Information >>
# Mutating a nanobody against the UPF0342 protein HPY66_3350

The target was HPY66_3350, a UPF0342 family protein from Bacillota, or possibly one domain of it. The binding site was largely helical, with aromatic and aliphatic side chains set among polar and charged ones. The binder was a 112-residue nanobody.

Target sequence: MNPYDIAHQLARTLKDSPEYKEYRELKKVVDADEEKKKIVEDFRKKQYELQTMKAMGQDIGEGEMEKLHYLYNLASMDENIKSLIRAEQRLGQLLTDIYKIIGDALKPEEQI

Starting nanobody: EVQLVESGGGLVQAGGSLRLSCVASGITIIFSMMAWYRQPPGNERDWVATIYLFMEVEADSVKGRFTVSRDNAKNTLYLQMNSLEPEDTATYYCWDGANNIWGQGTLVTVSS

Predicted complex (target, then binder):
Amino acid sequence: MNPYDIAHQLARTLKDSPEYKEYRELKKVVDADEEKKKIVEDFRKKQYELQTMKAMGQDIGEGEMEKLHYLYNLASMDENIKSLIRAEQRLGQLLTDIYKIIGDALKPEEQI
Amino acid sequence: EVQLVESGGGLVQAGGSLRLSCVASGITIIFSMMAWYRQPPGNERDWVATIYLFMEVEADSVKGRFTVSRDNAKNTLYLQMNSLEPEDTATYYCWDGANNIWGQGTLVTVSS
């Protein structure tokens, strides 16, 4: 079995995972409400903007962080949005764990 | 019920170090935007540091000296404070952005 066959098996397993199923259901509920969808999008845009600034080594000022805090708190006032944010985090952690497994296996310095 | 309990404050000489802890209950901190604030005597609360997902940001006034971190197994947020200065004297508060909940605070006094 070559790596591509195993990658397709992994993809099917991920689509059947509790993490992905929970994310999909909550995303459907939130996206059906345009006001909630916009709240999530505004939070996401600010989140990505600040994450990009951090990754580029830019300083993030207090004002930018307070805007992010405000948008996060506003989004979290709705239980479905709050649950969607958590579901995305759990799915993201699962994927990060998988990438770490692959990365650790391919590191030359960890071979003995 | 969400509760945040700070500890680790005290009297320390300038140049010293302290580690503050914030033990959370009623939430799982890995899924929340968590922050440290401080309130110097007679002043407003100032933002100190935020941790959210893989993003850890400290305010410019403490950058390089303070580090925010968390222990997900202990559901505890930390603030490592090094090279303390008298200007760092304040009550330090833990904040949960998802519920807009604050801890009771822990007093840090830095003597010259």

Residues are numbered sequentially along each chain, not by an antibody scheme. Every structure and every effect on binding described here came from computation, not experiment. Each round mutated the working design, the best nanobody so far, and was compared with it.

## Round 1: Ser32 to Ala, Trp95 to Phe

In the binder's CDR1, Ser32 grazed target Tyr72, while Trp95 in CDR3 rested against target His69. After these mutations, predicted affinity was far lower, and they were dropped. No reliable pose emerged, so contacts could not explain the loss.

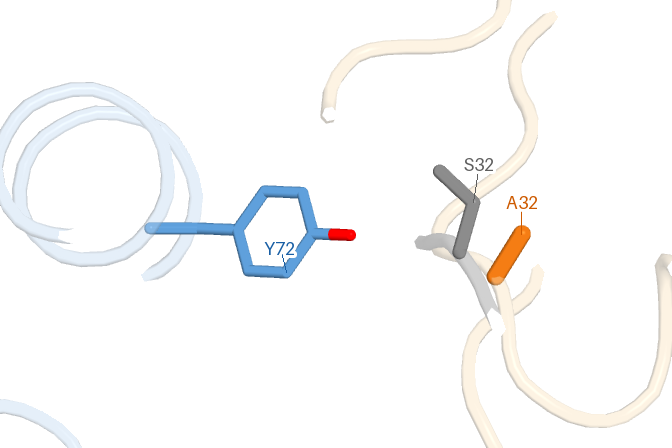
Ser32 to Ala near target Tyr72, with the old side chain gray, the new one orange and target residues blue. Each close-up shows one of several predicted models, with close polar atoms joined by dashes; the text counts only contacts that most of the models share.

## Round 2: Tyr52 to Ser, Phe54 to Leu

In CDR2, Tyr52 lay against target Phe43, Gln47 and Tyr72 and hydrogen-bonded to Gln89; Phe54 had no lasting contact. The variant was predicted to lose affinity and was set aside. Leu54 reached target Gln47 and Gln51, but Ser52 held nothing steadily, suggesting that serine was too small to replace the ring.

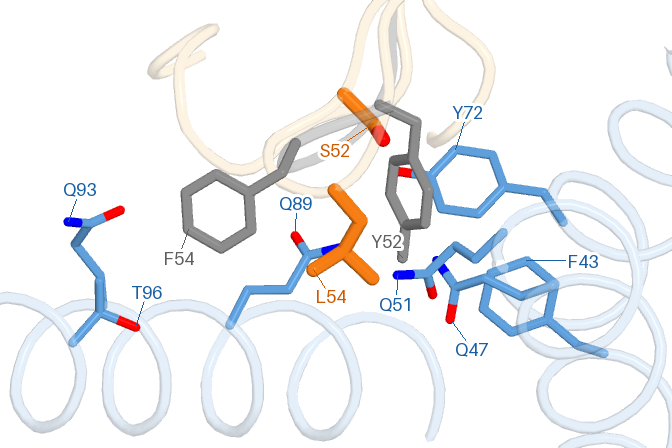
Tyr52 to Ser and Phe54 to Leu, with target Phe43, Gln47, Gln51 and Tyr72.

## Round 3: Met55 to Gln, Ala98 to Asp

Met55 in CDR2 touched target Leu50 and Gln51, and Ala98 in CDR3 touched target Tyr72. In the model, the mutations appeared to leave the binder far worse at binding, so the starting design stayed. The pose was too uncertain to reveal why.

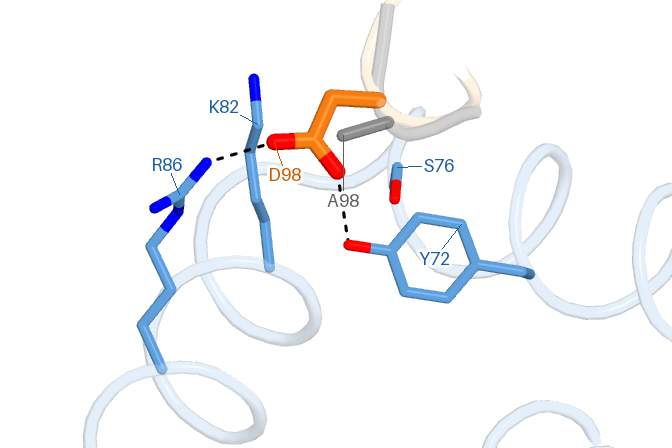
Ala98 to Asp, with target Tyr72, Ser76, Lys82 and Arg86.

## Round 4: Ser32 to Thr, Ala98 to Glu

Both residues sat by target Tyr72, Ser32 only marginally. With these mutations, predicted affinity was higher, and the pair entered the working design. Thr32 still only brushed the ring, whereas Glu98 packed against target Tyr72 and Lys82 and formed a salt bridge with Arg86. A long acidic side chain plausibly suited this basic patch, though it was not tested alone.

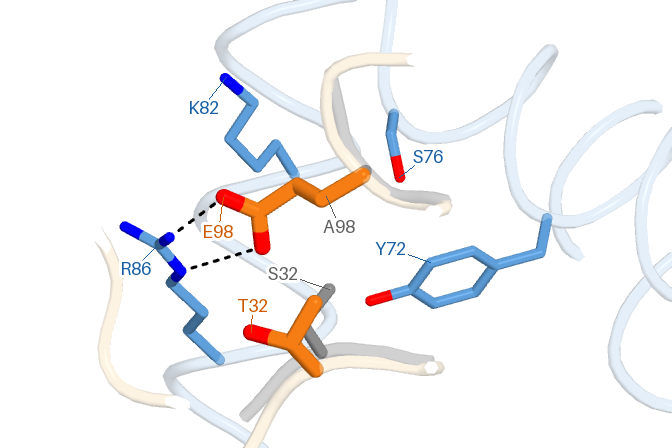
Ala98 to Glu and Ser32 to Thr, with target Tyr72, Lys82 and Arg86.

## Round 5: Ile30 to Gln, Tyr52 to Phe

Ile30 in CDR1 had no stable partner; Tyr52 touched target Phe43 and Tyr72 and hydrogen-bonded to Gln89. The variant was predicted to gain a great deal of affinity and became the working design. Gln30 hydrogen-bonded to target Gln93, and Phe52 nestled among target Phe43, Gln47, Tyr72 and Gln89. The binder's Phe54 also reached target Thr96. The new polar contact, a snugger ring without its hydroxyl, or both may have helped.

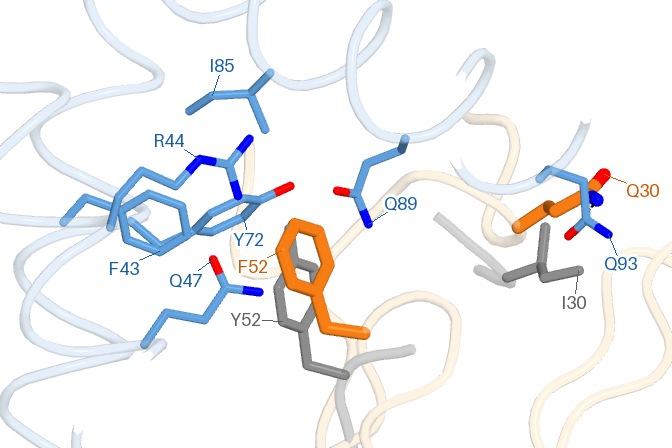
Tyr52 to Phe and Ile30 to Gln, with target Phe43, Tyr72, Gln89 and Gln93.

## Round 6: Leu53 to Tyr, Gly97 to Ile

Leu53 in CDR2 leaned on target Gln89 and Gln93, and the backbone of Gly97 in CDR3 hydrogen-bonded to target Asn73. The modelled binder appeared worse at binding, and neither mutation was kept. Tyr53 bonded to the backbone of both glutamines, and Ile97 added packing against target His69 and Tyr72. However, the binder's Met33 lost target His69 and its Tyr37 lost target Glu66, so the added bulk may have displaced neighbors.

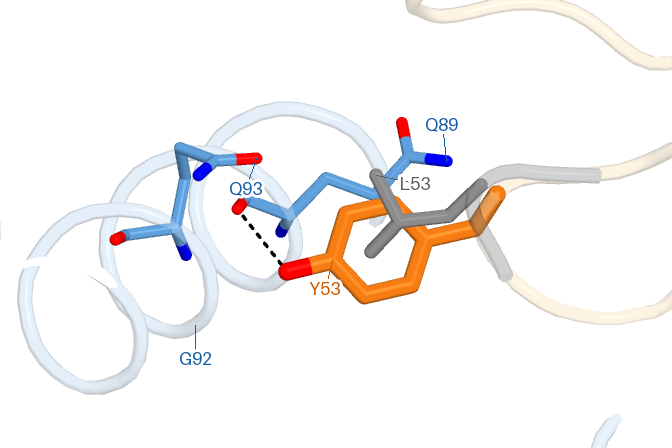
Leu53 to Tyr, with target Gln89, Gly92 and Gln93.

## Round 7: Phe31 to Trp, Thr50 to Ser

What is being asked >> The copy must begin with the line containing "Leu53 in CDR2", end with the last line of the material, match each line exactly, and hold no pictures.

Solved exercise >>
Leu53 in CDR2 leaned on target Gln89 and Gln93, and the backbone of Gly97 in CDR3 hydrogen-bonded to target Asn73. The modelled binder appeared worse at binding, and neither mutation was kept. Tyr53 bonded to the backbone of both glutamines, and Ile97 added packing against target His69 and Tyr72. However, the binder's Met33 lost target His69 and its Tyr37 lost target Glu66, so the added bulk may have displaced neighbors.

Leu53 to Tyr, with target Gln89, Gly92 and Gln93.

## Round 7: Phe31 to Trp, Thr50 to Ser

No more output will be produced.